From the window — she had gone to the window intending to tell the girl to set up a ladder for her, but it would be more sensible to tell her to telephone! — she could see Mrs. de Bray Pape. That lady was still haranguing the girl. And then on the path, beyond the lettuces and the newly sticked peas, arose a very tall figure. A very tall, thin, figure. Portentous. By some trick of the slope, figures there always appeared very tall…. The figure appeared leisurely: almost hesitant. Like the apparition of the statue of the Commander in Don Juan, somehow. It appeared to be preoccupied with its glove: undoing its glove….

Very tall, but with too much slightness of the legs…. A woman in hunting-breeches! Grey against the tall ash-stems of the spinney. You could not see her face because you were above her, in the window, and her head was bent down! In the name of God!…

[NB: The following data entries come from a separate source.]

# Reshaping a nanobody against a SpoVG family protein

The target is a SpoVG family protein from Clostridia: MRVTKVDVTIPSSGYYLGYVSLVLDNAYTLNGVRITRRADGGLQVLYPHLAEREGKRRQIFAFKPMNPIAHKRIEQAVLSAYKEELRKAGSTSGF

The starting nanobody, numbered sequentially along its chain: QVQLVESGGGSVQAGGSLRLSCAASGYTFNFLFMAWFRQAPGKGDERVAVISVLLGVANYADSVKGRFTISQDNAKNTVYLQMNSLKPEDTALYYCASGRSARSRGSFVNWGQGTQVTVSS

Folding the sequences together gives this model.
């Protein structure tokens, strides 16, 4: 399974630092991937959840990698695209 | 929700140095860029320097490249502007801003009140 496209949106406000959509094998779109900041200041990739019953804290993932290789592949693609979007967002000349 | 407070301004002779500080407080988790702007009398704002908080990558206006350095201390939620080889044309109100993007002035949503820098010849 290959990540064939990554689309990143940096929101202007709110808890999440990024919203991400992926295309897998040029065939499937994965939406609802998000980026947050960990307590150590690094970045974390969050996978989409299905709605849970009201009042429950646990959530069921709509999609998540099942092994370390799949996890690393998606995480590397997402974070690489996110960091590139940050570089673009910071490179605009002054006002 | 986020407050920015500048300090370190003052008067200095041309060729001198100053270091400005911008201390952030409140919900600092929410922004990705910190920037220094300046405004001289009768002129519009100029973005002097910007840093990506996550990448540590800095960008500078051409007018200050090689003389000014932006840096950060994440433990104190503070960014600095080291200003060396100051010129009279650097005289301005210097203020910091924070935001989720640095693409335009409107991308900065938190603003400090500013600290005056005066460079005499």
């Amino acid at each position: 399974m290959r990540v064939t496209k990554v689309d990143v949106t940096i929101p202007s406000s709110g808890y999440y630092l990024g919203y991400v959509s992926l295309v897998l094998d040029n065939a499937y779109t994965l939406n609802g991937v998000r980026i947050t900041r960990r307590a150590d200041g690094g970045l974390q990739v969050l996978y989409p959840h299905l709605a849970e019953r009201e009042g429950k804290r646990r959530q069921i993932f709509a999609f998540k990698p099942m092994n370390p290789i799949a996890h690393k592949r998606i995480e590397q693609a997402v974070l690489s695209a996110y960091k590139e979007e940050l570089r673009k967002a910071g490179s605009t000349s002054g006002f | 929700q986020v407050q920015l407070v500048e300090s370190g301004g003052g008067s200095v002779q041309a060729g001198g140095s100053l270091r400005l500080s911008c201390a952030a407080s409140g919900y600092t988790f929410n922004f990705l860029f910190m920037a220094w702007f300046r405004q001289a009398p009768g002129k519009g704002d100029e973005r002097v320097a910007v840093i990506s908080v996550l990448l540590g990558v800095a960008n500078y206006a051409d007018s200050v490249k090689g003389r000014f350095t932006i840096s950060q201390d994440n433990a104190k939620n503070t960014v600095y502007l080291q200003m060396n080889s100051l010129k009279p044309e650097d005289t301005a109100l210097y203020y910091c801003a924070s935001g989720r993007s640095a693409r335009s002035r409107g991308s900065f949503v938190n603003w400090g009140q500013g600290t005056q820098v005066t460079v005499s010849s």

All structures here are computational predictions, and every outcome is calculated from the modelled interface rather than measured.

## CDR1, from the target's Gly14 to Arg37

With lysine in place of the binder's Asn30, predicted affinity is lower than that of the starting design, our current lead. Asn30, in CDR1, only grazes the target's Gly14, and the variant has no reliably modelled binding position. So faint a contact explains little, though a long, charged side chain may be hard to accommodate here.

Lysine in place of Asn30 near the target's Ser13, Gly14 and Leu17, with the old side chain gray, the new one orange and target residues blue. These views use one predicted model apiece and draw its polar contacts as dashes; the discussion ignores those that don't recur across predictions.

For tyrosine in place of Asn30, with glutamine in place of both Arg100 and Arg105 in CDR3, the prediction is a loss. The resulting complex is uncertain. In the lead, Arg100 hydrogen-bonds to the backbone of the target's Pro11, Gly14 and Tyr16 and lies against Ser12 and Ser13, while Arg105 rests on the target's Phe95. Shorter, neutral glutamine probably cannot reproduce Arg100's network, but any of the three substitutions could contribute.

There wafted over her a sense of the dreadful darkness in the old house at Grays Inn on that dreadful night…. She must not think of that dreadful night because of little Chrissie deep within her. She felt as if she held the child covered in her arms, as if she were looking upwards, bending down over the child. Actually she was looking downwards…. Then she had been looking upwards — up the dark stairs. At a marble statue, the white figure of a woman, the Nike… the Winged Victory. It is like that on the stairs of the Louvre. She must think of the Louvre, not Grays Inn. They were, in a Pompeian ante-room, Etruscan tombs, with guardians in uniform, their hands behind their backs. Strolling about as if they expected you to steal a tomb….

She had — they had — been staring up the stairs. The house had seemed unnaturally silent when they had entered. Unnaturally…. How can you seem more silent than silent. But you can! They had seemed to tiptoe. She had, at least. Then light had shone above —coming from an opened door, above. In the light had been the white figure that had said it had cancer!

She must not think about these things!